Until their nerves are settled it plays straight into the right-wing militaristic camp and those wanting the spread of nuclear technology, and the sooner that political activists and others in the West understand that the better.

All of this context is important.

Jo Simmonds said...

I was shocked, having not really thought about it before, that it's a major event reducing 4 to 3. Presumably this was just a token gesture to use against Iran to further our own interests. Despicable.

ModernityBlog said...

Hardly "a token gesture to use against Iran"

Under the NPT Iran is required to make a *full* discourse of *all* nuclear installations and related matters, they didn't.

It was their choice, not too, they are not children, the Iran leadership made a calculated choice, they were wrong.

Now they are on the back foot.

Strategist said...

Jim, you've missed out the small matter of what is now the world's fourth largest nuclear weapons power: Israel.
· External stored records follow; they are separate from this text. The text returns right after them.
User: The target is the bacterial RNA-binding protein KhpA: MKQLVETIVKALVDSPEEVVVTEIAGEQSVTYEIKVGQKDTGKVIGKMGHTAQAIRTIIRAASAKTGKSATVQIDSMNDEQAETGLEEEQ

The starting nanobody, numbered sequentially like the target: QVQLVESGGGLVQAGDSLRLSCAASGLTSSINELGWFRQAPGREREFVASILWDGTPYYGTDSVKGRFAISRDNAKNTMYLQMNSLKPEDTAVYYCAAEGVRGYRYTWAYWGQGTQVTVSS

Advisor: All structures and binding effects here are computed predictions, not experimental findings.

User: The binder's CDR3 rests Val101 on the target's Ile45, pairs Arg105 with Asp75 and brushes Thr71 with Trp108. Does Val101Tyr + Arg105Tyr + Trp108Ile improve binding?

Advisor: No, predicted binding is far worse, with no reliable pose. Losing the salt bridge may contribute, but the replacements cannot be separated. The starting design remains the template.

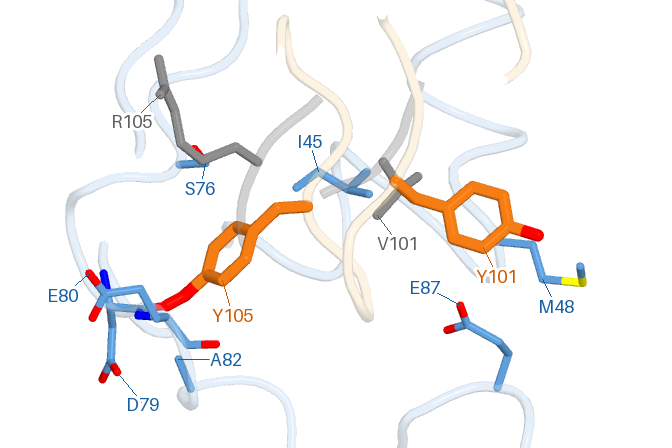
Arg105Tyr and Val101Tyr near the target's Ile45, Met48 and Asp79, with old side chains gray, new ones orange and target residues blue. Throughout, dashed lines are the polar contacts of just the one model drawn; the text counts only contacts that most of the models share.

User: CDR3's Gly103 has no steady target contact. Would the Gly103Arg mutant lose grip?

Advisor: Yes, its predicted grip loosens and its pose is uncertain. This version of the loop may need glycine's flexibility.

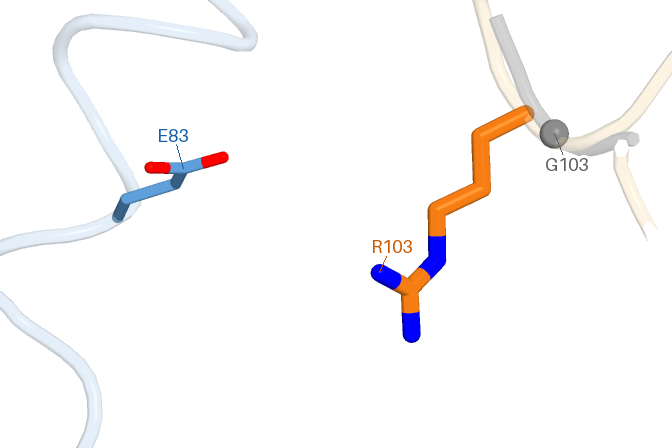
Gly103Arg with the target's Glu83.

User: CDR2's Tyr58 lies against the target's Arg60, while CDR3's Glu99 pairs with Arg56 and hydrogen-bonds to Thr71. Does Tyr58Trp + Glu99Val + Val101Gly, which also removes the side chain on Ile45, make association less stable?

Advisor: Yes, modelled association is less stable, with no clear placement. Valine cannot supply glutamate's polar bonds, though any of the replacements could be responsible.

That's the issue from which any talks with Iran should start - hence the concern of the mainstream narrative to not mention it at all.

This from http://www.craigmurray.org.uk/:

"A friend of mine in MI6 told me earlier this year that for the first time, the Israeli nuclear arsenal is now bigger than the British nuclear arsenal. Plainly that is of no concern to Gordon Brown, because while he exhibited righteous indignation today at Iran's attempts to acquire a nuclear weapon, Israel's large and expanding nuclear arsenal was not mentioned at all. The potential to make a bomb in a few years should bring sanctions; the possession of an illegal arsenal of 162 warheads (in February - probably 165 by now) should not even rate a mention. New Labour have of course been providing heavy water and nuclear components to Israel, with a false paper trail through Norway."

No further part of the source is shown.